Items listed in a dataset
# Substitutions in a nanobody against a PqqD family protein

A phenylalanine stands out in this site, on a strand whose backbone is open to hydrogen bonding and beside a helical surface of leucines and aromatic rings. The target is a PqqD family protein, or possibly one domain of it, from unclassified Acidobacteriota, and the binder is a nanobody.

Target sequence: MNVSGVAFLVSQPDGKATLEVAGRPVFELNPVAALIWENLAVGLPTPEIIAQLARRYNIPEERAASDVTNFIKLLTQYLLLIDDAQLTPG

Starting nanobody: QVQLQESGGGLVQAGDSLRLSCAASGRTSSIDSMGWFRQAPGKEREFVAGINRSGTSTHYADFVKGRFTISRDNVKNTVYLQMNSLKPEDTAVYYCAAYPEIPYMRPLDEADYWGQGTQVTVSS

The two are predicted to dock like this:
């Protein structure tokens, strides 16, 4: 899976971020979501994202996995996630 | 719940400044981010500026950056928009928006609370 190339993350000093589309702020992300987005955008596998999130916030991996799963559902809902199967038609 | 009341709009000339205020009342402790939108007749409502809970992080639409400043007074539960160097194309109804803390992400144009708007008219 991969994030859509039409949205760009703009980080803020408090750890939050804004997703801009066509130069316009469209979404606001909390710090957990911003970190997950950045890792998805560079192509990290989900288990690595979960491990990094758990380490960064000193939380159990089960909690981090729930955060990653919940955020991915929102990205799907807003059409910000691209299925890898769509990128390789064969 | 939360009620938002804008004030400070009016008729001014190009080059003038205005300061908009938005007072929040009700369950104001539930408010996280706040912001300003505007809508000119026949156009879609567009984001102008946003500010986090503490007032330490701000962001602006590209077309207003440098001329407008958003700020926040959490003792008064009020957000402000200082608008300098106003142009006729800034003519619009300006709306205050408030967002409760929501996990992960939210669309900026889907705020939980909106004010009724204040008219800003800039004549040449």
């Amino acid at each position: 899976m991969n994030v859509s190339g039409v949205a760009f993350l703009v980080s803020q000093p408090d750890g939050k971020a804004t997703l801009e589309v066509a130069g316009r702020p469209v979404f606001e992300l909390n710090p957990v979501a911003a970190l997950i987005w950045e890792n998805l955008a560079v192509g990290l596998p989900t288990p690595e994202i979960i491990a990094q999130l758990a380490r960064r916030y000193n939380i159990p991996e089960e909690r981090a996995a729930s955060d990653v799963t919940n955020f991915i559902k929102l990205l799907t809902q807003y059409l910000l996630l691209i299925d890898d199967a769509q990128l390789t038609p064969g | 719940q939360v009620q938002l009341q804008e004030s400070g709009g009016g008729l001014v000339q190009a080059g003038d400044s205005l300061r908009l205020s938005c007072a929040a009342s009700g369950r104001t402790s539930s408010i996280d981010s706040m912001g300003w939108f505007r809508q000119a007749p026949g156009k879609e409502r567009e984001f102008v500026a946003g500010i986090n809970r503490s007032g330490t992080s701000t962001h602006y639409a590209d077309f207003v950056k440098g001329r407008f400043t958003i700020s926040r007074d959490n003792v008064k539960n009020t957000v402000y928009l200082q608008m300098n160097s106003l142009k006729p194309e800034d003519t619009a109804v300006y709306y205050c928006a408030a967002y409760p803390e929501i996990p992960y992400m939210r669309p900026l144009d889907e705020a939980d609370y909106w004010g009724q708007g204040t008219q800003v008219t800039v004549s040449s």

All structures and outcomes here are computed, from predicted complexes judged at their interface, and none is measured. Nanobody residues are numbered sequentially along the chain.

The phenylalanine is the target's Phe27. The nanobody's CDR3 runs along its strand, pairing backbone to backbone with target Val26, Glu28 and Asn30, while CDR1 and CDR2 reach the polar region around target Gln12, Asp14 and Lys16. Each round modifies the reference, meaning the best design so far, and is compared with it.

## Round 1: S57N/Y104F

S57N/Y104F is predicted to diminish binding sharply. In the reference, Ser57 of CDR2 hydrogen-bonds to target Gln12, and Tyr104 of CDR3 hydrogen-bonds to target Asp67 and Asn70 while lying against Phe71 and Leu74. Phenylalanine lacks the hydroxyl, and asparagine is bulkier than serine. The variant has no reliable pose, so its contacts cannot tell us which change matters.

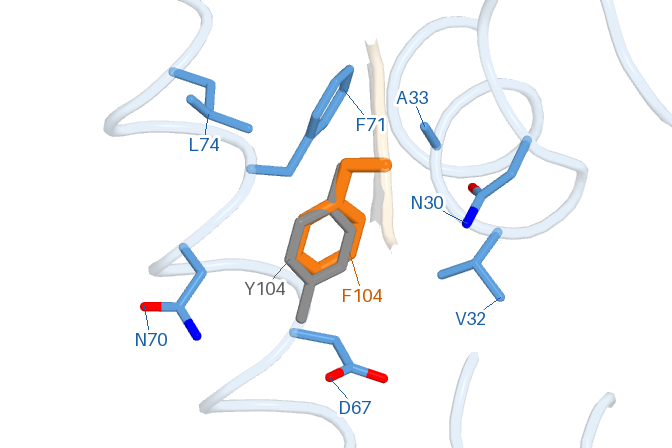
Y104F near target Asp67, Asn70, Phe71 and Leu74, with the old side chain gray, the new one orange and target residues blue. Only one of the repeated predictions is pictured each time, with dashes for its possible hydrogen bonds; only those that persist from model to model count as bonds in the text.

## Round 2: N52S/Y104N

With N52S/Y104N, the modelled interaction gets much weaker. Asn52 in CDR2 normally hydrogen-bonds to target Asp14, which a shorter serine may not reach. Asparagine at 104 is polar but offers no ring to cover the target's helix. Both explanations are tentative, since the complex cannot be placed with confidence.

### TASK DIRECTIONS
The lines holding the word "PqqD" are the answer. Find them in the entries and copy them.

### SOLUTION TO THIS EXERCISE
# Substitutions in a nanobody against a PqqD family protein
A phenylalanine stands out in this site, on a strand whose backbone is open to hydrogen bonding and beside a helical surface of leucines and aromatic rings. The target is a PqqD family protein, or possibly one domain of it, from unclassified Acidobacteriota, and the binder is a nanobody.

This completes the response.